(Material to process Opens)

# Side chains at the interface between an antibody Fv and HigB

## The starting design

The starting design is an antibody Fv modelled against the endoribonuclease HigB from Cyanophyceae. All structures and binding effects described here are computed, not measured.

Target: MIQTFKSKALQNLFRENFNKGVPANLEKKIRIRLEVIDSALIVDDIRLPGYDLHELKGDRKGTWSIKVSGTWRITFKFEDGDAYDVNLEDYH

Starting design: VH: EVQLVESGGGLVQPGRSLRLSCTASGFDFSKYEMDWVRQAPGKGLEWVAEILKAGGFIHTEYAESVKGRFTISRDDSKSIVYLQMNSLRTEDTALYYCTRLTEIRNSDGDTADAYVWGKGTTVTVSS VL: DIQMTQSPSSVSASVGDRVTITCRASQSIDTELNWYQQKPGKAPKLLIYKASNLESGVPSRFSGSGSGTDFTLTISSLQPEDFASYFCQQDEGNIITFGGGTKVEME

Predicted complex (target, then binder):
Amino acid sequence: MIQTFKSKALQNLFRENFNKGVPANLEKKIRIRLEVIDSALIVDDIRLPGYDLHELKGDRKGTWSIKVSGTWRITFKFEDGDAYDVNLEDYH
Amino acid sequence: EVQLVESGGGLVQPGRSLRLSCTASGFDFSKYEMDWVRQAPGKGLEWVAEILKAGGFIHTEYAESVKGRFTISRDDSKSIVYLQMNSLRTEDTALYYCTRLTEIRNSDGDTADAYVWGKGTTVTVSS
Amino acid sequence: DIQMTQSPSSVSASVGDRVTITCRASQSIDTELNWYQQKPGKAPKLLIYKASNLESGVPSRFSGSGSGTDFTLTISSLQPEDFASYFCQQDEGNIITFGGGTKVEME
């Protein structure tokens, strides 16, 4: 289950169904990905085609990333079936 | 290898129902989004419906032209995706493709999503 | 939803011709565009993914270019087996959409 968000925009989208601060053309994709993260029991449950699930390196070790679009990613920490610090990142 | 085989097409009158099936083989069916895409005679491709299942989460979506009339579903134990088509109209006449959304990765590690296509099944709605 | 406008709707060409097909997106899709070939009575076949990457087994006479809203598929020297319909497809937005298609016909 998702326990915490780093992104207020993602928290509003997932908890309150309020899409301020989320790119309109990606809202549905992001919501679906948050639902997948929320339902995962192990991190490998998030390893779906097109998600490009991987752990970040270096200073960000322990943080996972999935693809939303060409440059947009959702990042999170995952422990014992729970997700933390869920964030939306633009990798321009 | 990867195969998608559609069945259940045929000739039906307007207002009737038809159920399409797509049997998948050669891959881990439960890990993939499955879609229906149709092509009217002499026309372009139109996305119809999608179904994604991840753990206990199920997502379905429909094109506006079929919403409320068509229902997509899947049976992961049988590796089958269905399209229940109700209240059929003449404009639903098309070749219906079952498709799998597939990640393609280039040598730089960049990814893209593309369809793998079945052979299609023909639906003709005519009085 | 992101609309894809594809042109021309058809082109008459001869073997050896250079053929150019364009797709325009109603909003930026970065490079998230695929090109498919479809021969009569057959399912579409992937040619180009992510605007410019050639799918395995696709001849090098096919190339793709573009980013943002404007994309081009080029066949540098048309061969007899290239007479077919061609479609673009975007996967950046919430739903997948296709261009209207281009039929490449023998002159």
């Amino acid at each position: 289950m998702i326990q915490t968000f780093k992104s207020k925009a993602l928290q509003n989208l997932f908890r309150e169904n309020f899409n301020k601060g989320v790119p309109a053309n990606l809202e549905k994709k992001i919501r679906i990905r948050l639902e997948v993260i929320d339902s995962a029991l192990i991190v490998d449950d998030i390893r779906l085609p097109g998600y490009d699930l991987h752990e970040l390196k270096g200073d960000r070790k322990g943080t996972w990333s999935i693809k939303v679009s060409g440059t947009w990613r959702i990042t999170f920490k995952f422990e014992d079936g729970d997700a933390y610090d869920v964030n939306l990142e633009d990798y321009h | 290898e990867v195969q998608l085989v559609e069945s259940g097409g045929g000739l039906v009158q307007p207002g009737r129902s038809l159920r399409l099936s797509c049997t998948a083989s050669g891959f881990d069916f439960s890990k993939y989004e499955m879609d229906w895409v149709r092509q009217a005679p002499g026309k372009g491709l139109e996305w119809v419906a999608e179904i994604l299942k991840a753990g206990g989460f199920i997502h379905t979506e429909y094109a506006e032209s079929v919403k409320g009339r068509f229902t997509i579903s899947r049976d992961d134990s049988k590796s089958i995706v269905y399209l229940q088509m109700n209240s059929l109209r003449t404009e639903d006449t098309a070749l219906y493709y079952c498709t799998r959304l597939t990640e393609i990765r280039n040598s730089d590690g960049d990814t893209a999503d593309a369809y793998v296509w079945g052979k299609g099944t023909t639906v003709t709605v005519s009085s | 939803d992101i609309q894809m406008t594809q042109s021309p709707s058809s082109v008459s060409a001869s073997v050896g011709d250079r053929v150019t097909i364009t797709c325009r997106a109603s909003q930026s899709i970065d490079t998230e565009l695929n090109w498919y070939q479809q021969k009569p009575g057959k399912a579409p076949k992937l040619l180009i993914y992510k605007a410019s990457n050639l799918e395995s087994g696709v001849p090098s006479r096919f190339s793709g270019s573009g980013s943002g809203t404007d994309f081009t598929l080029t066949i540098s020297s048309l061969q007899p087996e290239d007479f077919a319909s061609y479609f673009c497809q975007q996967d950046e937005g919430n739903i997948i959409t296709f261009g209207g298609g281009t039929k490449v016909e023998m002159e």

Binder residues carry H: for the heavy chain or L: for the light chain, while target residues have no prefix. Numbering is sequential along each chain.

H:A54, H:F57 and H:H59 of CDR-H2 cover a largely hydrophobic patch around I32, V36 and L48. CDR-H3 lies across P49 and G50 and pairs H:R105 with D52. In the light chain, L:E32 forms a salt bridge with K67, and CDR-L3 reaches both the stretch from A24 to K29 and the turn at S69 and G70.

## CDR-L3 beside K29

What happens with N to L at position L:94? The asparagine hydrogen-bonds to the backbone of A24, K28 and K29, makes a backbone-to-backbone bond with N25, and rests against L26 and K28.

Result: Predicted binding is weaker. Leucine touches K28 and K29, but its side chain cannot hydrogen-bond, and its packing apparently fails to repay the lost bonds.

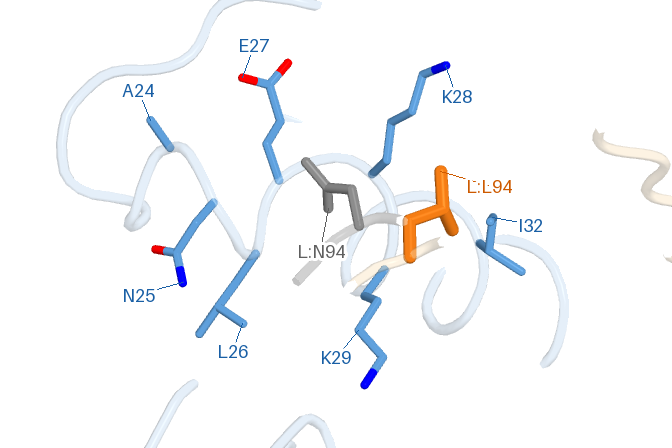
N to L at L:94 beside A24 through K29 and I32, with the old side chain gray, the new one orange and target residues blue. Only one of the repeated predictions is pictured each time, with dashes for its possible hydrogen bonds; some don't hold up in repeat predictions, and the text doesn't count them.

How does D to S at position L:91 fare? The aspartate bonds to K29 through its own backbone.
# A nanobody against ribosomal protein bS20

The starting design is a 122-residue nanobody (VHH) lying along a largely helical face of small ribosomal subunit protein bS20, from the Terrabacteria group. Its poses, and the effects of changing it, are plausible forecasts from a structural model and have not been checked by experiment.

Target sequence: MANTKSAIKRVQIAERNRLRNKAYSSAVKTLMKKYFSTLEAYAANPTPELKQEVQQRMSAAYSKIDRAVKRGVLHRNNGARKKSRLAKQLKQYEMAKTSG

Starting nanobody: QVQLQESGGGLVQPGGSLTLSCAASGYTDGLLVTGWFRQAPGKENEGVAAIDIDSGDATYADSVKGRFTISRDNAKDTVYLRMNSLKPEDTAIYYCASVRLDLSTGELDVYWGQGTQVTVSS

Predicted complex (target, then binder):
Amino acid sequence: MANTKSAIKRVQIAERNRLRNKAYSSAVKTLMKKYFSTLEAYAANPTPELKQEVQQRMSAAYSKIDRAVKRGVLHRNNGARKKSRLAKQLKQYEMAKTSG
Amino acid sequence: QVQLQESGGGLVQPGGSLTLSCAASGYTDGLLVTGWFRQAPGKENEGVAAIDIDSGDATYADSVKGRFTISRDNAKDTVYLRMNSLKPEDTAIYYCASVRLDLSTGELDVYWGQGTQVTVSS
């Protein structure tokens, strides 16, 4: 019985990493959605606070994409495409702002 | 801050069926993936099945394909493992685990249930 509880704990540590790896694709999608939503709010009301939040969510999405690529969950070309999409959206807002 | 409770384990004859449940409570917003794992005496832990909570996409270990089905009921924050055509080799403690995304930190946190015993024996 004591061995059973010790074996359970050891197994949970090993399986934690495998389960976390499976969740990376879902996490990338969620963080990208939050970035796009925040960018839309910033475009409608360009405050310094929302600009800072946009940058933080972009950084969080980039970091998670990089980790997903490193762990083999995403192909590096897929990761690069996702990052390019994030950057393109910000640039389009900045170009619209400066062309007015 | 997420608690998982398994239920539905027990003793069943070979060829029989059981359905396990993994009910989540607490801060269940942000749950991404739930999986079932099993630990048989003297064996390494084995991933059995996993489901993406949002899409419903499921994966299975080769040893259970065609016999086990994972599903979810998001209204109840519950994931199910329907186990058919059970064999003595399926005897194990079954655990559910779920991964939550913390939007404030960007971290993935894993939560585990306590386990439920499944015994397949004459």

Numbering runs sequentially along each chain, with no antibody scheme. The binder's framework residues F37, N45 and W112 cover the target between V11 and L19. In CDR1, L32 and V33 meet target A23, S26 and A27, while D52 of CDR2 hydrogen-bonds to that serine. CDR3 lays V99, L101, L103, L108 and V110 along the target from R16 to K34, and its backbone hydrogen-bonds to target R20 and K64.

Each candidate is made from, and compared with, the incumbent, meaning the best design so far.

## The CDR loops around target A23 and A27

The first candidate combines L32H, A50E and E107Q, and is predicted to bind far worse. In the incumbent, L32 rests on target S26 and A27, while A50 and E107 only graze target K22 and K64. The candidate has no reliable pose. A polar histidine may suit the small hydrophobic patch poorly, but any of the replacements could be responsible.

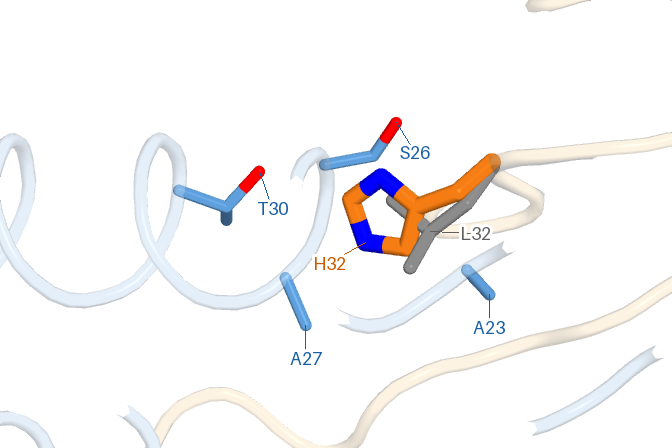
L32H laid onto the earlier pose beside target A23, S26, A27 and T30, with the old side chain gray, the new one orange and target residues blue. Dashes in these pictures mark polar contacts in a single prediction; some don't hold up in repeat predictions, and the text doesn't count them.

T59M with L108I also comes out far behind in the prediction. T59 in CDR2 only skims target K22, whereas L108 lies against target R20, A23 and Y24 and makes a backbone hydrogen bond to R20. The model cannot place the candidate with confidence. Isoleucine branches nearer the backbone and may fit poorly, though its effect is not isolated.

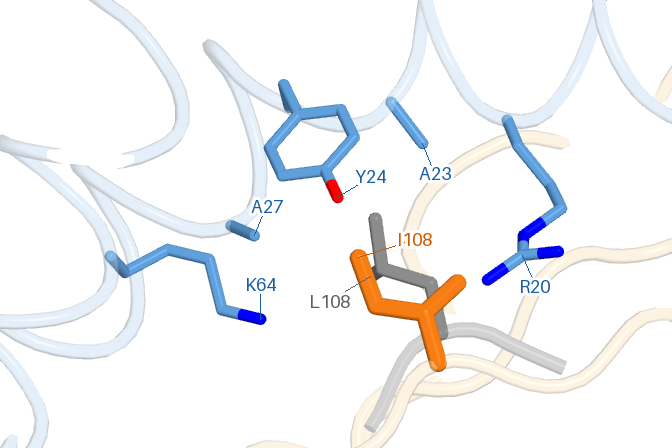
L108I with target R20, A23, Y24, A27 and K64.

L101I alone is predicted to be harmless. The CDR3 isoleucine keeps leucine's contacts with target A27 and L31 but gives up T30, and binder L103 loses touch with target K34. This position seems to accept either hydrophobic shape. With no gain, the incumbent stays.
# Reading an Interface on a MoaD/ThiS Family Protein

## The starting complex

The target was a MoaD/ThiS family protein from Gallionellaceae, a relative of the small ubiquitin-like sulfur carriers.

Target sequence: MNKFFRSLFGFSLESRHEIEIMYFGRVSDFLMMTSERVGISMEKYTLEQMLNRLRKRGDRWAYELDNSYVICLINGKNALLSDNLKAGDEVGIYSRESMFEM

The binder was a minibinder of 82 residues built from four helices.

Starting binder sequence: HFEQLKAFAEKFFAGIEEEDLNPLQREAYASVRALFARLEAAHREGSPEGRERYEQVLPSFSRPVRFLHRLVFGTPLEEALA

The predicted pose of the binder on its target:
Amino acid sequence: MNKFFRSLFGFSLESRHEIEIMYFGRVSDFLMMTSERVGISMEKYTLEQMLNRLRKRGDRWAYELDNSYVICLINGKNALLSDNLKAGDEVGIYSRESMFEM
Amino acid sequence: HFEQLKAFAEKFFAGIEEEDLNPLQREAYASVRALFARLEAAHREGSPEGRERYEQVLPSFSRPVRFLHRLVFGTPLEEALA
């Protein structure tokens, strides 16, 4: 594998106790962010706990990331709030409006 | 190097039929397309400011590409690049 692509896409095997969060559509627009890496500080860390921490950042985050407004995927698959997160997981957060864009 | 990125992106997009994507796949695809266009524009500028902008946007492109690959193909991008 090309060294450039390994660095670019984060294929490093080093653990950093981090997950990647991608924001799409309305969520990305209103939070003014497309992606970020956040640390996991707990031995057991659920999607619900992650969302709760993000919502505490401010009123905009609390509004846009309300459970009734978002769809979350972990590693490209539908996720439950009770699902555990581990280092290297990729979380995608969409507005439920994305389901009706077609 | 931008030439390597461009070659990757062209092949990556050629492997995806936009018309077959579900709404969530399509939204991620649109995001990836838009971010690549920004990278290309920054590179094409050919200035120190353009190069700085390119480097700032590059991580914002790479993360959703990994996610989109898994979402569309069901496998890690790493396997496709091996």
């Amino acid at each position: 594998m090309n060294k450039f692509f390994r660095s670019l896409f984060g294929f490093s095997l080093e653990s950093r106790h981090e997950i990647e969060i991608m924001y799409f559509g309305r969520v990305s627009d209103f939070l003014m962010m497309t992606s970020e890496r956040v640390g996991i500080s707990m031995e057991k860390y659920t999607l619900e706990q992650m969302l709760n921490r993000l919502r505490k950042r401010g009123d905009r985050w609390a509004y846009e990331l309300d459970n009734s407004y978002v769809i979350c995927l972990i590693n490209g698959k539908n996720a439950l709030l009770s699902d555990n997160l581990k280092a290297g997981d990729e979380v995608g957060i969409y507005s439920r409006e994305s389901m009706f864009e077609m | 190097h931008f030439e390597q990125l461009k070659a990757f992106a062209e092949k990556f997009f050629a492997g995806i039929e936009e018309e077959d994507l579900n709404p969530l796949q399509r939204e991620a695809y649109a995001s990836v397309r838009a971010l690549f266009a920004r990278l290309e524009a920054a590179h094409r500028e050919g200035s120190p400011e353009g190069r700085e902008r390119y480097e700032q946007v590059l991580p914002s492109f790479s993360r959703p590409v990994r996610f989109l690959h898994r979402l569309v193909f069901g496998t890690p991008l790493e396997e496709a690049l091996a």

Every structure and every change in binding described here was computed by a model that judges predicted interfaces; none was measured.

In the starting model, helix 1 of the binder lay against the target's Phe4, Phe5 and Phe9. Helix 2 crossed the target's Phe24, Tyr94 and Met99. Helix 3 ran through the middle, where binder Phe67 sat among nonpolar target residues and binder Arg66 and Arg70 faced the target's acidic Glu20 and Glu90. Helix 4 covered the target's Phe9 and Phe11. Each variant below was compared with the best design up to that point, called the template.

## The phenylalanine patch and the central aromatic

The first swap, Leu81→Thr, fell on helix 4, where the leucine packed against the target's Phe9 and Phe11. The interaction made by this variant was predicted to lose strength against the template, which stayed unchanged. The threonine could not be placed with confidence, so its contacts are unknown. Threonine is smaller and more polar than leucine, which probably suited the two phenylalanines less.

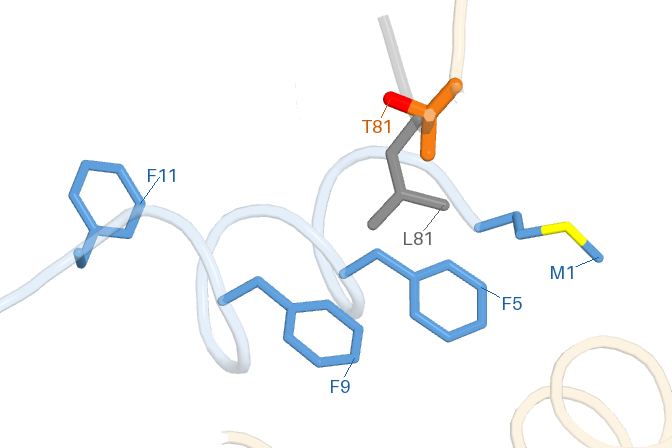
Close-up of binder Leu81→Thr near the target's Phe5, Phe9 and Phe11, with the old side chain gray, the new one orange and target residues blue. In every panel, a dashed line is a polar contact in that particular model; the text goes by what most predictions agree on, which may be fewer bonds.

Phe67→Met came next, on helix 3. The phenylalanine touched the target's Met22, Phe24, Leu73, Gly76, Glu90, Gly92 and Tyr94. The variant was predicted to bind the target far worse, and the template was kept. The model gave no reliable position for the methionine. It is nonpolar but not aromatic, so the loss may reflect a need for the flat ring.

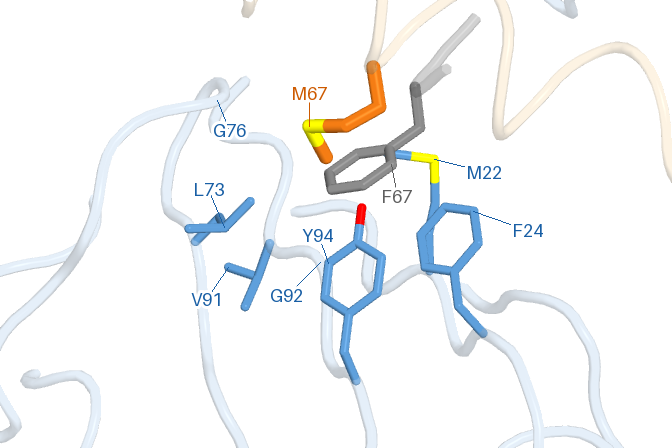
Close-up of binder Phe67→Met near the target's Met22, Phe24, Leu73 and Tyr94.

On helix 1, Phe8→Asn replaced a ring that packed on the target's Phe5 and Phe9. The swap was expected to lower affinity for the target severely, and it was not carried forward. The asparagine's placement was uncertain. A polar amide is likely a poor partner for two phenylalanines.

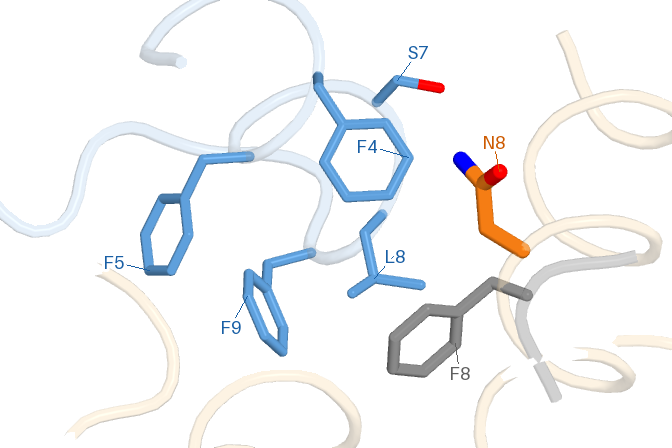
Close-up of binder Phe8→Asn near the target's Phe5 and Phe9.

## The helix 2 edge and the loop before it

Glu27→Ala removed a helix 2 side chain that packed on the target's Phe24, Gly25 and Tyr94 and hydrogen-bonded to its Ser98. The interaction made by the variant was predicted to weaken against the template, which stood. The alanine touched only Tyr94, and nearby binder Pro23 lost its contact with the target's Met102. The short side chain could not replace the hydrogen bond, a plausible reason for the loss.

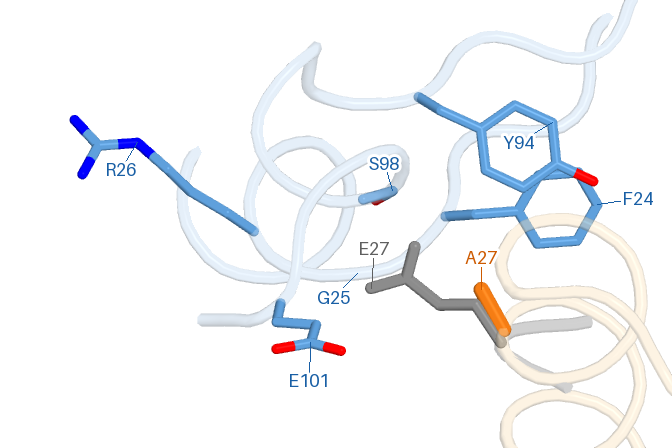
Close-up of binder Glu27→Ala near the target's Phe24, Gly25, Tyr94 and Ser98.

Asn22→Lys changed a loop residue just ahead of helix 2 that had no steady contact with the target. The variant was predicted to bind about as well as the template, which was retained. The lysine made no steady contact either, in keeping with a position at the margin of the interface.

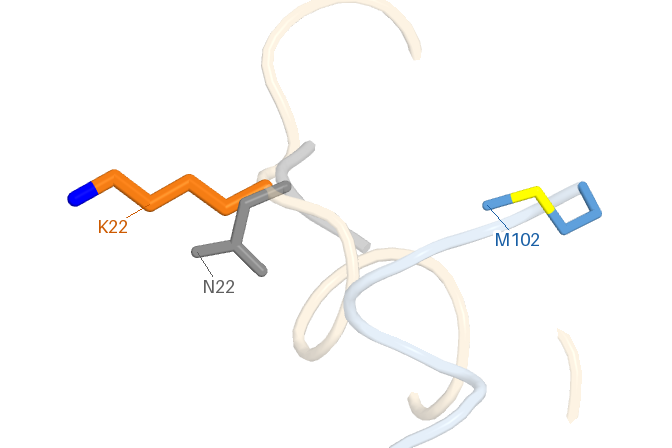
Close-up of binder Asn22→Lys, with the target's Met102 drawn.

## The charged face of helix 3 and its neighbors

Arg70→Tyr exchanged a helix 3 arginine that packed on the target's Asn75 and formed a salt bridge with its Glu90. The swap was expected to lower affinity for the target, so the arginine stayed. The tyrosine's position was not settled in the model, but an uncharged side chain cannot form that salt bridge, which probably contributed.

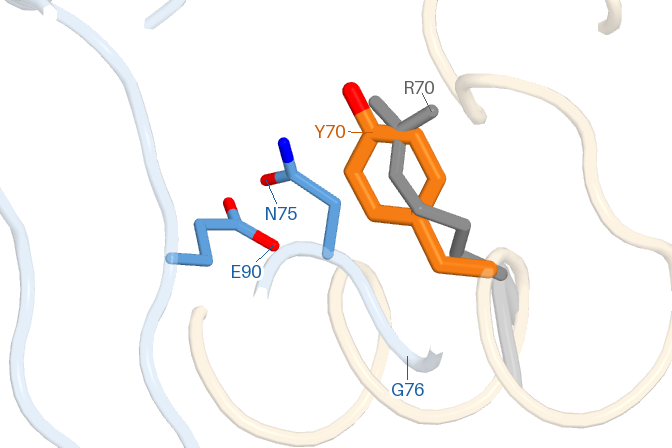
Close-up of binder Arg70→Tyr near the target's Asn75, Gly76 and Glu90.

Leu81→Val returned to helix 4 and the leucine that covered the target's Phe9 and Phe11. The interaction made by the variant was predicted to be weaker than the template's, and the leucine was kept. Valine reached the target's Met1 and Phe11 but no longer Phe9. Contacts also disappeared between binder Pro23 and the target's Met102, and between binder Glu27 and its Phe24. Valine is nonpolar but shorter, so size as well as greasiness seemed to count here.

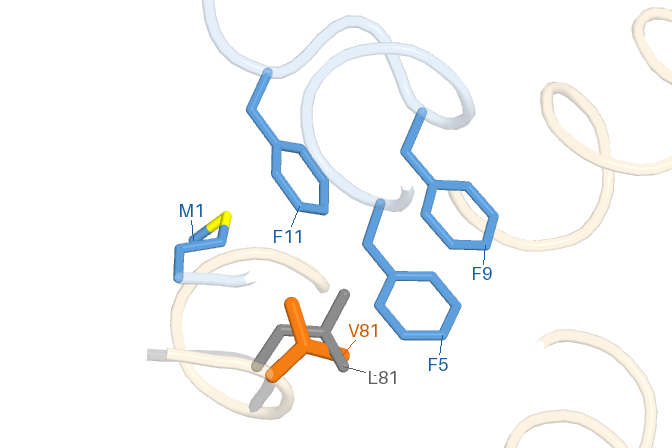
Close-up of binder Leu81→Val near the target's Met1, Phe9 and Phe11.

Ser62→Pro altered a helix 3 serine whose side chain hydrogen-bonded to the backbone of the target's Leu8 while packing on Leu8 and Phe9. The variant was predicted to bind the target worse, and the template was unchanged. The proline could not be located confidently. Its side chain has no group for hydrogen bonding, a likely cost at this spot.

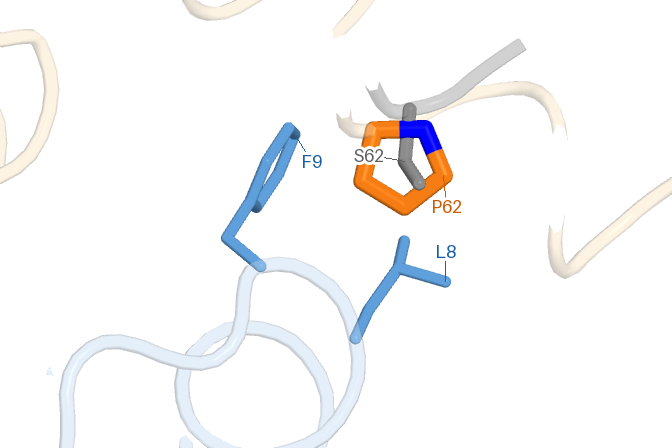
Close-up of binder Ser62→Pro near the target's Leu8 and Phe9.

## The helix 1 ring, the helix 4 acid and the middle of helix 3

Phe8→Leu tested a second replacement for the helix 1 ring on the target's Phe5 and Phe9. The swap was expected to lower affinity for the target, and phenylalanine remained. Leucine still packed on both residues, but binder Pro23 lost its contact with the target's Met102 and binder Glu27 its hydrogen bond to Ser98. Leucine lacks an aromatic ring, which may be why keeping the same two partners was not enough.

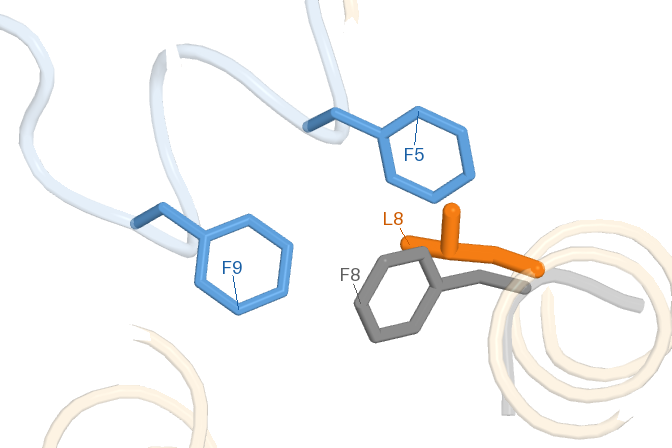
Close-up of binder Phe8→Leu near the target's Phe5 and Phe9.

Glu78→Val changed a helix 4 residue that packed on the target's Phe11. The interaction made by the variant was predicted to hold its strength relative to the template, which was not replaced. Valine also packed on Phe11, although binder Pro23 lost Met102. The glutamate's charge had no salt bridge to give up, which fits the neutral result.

(Material to process Closes)

| Exercise details |
If a line in the data above holds the string "middle", report that line.

| Output of the exercise |
In the starting model, helix 1 of the binder lay against the target's Phe4, Phe5 and Phe9. Helix 2 crossed the target's Phe24, Tyr94 and Met99. Helix 3 ran through the middle, where binder Phe67 sat among nonpolar target residues and binder Arg66 and Arg70 faced the target's acidic Glu20 and Glu90. Helix 4 covered the target's Phe9 and Phe11. Each variant below was compared with the best design up to that point, called the template.
## The helix 1 ring, the helix 4 acid and the middle of helix 3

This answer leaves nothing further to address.